How can we define ourselves?

How can we define ourselves?

Rupert,

So you are saying that we are/get ourselves defined by our apparent suffering because when I am not suffering I am clearly not myself at all?
 
When I have the lightening quick thought to choose the suffering then I am defining who and what I am all about by my own authority not the
universes.  
 
The "I/ego" gets its way by creating in real time a scenerio of suffering and then "I/ego" suffers because of it. Consciousness just gets waybacked out somewhere and loses it's being until the "I/ego" has it's way with you. Tolle calls it the pain body.
 
How come just knowing this is not enough and it takes so long? ACIM says purification is necessary? Is the purification the suffering, then it says that you can be a happy learner or a suffering learner.
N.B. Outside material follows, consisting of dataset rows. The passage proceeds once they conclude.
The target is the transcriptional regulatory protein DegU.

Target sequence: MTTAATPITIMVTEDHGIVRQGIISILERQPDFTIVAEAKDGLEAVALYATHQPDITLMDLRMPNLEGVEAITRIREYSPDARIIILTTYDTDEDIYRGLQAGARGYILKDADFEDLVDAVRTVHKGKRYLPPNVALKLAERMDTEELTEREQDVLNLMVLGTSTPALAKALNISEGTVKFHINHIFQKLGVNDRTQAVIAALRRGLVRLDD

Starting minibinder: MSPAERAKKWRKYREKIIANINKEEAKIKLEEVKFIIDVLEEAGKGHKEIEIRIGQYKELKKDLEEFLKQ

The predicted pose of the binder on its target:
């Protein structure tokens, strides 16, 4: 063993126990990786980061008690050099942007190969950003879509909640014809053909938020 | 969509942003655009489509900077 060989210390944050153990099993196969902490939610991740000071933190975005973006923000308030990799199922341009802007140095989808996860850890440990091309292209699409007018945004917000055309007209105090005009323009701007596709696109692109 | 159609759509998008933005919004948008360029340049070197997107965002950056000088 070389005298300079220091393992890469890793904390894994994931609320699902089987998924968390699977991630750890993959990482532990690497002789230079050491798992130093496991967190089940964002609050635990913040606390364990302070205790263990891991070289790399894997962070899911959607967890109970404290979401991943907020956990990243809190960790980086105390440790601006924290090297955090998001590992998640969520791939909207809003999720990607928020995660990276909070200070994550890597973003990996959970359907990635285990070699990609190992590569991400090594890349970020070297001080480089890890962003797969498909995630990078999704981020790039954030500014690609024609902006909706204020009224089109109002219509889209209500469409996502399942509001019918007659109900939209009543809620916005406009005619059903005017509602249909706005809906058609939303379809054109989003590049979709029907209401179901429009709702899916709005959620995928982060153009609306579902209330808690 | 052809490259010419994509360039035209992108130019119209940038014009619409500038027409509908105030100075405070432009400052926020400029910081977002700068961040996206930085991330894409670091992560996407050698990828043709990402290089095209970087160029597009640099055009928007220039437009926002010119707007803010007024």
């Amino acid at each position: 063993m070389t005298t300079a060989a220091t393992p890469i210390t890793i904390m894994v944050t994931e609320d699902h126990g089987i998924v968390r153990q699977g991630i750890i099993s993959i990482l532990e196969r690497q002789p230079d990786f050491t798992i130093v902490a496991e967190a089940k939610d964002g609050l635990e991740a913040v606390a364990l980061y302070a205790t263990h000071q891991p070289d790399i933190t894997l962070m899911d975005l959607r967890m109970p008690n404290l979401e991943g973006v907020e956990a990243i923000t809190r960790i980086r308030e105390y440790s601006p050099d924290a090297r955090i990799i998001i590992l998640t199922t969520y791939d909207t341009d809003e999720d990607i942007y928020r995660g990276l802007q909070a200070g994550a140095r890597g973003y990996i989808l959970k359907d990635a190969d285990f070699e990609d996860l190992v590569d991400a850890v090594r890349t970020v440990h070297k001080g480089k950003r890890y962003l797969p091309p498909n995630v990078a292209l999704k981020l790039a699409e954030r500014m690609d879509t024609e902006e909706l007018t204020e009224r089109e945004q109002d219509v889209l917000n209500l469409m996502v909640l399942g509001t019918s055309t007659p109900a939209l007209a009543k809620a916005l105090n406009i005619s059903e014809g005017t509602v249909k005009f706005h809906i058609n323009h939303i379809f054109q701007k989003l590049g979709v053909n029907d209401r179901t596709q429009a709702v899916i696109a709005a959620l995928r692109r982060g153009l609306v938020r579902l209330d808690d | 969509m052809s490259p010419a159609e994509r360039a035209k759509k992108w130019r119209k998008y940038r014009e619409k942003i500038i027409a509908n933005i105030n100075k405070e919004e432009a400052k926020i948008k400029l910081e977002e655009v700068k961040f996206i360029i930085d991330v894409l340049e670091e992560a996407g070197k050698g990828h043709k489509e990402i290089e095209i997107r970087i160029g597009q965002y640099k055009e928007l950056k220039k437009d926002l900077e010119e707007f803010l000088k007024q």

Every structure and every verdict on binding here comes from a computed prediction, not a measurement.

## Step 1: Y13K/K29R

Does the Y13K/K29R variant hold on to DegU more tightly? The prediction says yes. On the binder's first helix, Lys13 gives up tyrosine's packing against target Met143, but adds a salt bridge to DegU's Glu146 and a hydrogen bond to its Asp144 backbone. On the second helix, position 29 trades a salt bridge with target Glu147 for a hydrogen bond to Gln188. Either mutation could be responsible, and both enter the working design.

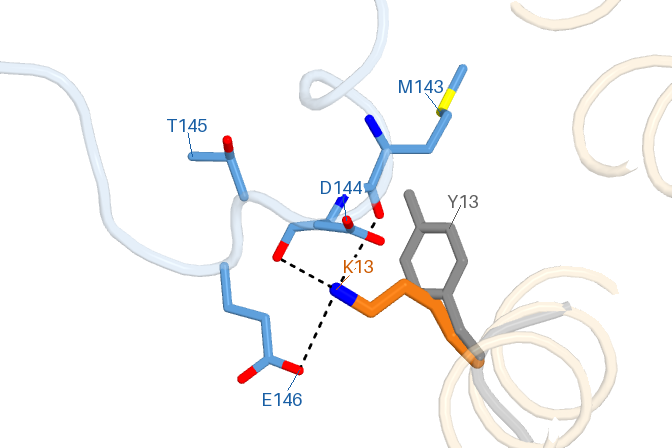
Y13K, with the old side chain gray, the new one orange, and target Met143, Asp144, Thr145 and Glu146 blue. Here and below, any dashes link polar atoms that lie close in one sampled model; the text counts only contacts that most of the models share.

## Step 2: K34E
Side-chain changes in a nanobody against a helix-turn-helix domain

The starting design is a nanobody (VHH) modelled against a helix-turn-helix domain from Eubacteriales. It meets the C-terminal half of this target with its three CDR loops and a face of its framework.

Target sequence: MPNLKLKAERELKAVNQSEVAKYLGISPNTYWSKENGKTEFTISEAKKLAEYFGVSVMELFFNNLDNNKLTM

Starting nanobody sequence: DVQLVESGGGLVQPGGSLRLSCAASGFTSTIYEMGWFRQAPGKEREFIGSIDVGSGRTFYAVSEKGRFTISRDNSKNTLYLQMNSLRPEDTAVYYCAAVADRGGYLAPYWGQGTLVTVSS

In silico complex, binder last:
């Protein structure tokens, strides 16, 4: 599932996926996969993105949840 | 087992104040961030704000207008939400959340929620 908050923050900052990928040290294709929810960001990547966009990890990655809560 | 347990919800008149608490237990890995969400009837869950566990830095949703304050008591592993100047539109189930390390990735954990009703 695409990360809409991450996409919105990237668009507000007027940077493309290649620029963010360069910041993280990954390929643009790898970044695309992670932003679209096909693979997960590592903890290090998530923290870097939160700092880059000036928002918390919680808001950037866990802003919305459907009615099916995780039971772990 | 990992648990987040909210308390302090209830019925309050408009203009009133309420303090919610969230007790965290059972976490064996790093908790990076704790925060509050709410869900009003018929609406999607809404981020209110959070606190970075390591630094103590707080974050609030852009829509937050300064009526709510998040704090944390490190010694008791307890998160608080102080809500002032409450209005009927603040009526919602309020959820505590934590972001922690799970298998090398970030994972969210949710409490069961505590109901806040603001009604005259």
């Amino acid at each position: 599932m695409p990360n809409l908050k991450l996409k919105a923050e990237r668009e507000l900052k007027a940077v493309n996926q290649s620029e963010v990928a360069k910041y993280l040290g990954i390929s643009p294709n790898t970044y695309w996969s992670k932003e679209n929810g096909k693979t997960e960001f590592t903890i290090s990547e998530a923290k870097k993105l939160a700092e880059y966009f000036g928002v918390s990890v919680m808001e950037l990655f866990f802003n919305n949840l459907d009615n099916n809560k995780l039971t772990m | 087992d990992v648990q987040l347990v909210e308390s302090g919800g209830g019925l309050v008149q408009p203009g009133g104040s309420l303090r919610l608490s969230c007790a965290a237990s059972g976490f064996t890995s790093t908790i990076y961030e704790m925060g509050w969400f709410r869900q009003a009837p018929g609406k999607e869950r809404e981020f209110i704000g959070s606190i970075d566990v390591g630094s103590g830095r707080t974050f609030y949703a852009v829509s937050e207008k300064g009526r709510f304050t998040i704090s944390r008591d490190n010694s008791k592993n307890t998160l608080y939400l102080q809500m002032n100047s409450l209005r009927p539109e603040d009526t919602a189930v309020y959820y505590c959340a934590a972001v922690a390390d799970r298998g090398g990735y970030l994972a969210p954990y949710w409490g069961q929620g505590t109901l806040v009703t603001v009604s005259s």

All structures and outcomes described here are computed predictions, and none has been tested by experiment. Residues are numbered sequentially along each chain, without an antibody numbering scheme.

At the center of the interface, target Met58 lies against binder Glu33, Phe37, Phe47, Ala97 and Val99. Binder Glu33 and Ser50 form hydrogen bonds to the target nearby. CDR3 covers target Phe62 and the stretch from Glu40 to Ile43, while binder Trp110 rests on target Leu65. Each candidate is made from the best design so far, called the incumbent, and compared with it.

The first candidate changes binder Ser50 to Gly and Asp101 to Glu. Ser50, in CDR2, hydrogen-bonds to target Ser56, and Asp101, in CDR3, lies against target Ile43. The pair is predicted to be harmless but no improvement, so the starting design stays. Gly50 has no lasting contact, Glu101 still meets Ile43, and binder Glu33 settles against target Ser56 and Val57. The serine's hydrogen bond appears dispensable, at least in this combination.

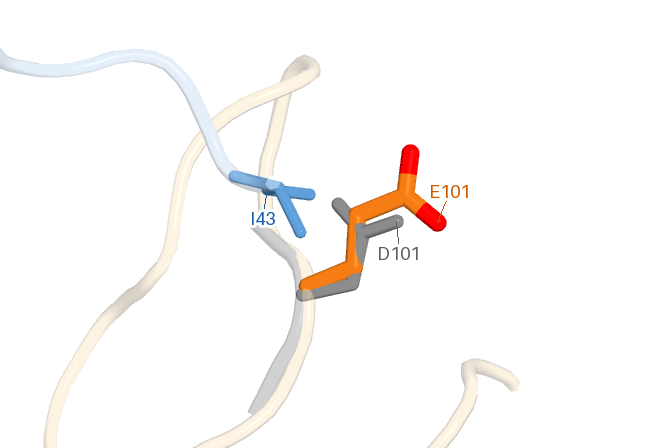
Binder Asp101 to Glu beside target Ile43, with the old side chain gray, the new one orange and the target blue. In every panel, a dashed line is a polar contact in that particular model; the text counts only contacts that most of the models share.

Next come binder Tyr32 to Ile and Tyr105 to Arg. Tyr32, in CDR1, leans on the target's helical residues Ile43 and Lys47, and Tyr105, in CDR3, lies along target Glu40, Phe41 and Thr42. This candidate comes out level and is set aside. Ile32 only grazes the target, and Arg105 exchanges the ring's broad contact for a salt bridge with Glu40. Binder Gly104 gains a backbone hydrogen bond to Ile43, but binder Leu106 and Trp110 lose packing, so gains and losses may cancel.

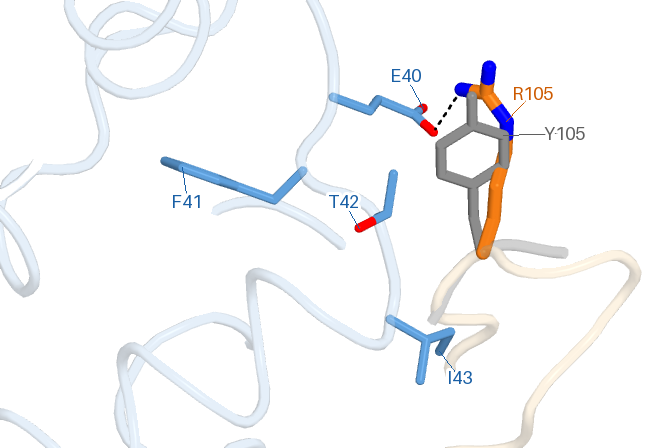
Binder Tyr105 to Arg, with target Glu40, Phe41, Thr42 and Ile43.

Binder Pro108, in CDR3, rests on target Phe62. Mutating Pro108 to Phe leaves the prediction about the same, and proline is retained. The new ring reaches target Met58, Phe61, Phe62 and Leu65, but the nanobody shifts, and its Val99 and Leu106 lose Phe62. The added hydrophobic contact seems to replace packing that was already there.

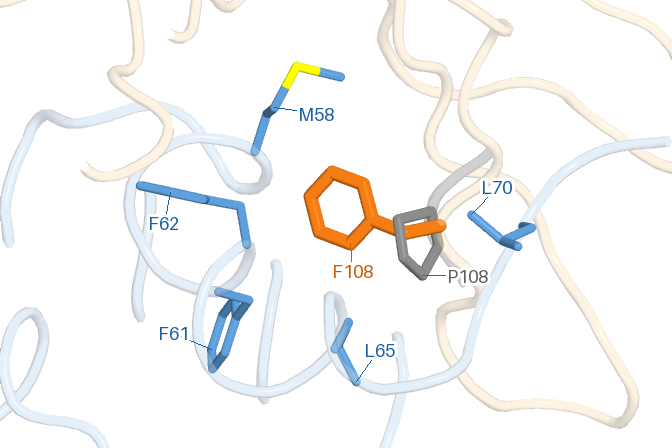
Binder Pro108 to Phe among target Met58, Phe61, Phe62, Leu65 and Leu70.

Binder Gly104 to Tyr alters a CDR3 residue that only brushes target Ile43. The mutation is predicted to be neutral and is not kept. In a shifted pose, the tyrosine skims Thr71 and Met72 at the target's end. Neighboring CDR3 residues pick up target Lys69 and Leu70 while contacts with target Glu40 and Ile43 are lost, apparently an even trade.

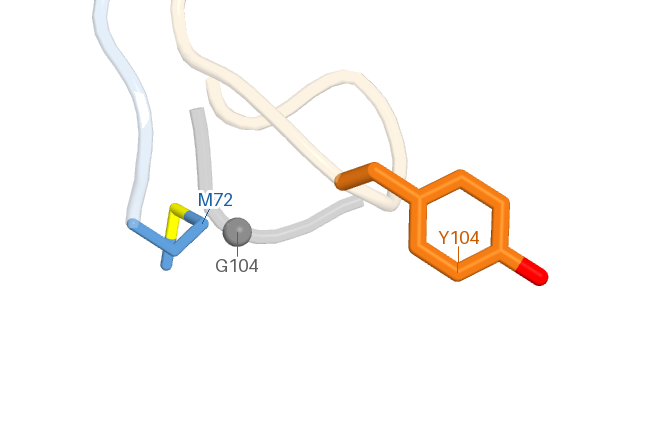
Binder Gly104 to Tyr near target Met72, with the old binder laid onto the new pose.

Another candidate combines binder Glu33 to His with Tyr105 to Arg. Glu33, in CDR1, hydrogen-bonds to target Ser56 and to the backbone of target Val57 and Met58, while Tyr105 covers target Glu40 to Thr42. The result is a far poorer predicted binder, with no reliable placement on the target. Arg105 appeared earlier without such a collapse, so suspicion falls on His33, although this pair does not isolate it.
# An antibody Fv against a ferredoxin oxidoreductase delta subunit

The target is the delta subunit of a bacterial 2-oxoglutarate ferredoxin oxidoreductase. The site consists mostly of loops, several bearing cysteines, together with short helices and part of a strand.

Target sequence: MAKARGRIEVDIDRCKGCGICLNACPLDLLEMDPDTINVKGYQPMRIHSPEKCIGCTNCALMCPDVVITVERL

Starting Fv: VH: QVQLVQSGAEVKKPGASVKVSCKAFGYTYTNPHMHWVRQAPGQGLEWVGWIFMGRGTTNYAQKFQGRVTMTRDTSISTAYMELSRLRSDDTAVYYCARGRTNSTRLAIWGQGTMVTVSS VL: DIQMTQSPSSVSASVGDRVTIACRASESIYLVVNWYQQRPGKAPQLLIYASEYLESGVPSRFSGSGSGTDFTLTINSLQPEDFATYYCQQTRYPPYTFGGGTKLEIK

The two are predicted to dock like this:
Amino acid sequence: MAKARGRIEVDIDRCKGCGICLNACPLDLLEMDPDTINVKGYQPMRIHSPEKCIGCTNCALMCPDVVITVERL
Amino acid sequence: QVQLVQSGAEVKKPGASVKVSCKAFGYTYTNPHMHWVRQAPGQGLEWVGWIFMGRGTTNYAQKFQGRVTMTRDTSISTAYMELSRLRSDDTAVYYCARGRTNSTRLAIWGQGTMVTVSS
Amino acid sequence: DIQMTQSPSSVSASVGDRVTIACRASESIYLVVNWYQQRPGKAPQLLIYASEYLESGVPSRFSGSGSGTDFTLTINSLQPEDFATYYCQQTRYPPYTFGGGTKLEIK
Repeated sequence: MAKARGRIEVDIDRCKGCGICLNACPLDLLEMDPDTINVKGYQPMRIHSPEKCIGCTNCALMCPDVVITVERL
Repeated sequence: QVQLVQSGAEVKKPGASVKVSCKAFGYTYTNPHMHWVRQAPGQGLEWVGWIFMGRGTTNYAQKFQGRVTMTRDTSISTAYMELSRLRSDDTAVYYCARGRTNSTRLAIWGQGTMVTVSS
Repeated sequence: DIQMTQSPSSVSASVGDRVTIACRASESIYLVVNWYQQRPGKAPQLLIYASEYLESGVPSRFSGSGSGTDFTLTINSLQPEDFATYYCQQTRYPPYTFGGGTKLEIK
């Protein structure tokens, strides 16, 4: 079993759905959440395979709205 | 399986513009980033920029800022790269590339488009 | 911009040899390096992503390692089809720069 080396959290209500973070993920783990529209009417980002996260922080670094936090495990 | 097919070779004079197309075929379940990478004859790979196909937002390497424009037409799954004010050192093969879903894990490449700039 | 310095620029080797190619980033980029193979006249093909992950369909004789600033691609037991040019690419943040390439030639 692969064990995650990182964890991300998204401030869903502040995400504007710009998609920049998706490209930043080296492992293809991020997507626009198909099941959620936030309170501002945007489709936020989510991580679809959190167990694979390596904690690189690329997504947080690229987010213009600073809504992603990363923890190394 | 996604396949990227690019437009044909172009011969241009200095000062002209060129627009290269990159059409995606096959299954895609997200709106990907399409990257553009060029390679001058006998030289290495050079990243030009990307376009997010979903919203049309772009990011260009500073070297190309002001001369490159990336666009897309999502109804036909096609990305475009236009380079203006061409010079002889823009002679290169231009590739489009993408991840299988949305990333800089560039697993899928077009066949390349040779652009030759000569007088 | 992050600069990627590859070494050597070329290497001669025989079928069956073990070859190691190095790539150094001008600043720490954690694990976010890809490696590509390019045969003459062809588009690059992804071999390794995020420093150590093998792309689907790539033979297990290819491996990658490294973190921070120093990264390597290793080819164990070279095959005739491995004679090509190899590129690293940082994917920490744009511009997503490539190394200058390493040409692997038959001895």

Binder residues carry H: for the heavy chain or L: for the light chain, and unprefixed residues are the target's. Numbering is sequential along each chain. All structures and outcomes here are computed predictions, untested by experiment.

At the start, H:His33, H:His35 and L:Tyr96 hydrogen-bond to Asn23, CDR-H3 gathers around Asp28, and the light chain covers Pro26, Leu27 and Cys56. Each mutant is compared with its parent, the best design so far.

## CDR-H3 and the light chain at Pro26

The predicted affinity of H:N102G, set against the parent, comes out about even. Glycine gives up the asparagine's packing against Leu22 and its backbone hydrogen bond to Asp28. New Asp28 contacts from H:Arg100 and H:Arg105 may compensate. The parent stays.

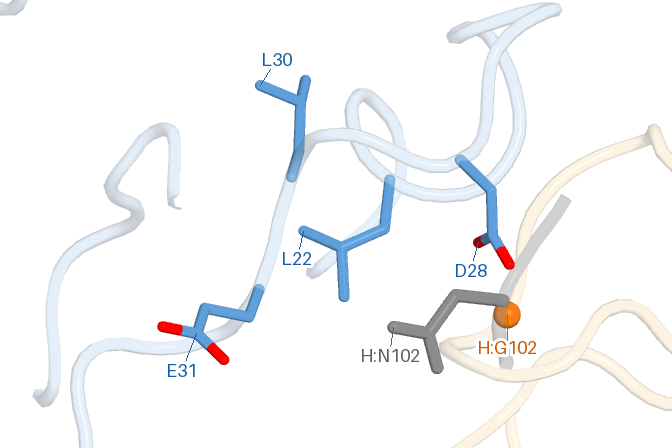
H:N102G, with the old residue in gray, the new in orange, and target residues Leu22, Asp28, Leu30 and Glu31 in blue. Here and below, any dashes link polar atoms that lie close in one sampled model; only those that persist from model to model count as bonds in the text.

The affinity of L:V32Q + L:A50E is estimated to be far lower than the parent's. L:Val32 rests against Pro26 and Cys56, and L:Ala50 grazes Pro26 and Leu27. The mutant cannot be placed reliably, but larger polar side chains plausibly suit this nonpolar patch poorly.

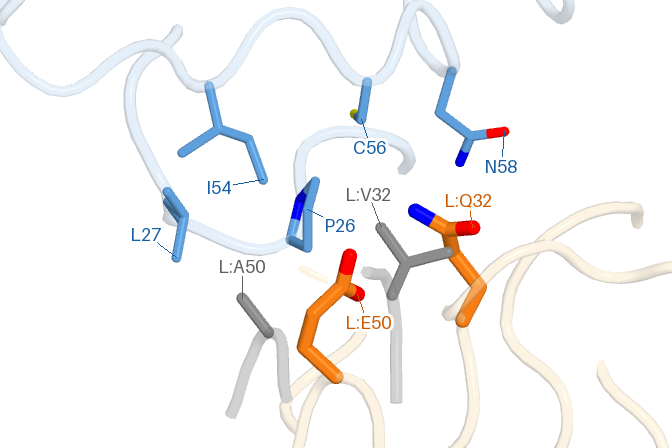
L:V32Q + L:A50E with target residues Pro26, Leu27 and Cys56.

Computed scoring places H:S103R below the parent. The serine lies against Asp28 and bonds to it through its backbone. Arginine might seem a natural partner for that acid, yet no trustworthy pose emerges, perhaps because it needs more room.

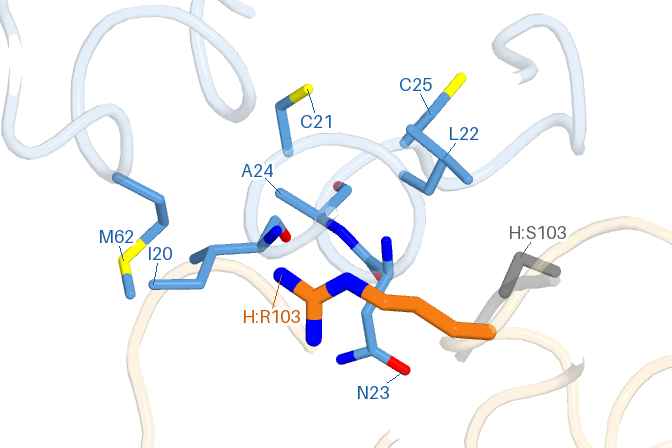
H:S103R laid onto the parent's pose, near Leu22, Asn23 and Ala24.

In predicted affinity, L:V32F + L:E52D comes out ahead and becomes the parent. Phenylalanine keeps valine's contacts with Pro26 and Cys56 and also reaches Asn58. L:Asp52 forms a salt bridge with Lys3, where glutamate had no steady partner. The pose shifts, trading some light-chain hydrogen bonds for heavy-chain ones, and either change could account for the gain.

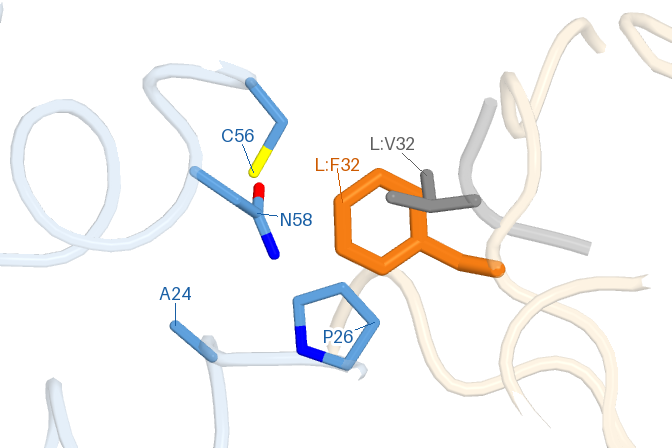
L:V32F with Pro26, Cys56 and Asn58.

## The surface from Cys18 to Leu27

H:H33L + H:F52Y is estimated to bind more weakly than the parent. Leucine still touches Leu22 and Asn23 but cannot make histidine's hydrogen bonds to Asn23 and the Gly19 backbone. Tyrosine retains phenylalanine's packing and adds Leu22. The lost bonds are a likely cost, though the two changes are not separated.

What is a happy learner? I wouldn't know what that looks like but I actually feel pretty good today. Dude you kinda rock with this stuff.
 
Keith

 

Dear Keith,

Keith: So you are saying Rupert, that we are/get ourselves defined by our apparent suffering because when I am not suffering I am clearly not myself at all?
 
Rupert: On the contrary, there are many moments when we are not suffering and at those times we are still ourselves. In other words, our self (whatever that is) is present both when there is suffering and when there is not. Therefore we can not be defined by our suffering because suffering is not always present and we are!

And to take your question further, we might ask, "How then can we define ourselves?" Whatever qualities we use to define our self must be present whenever we are present.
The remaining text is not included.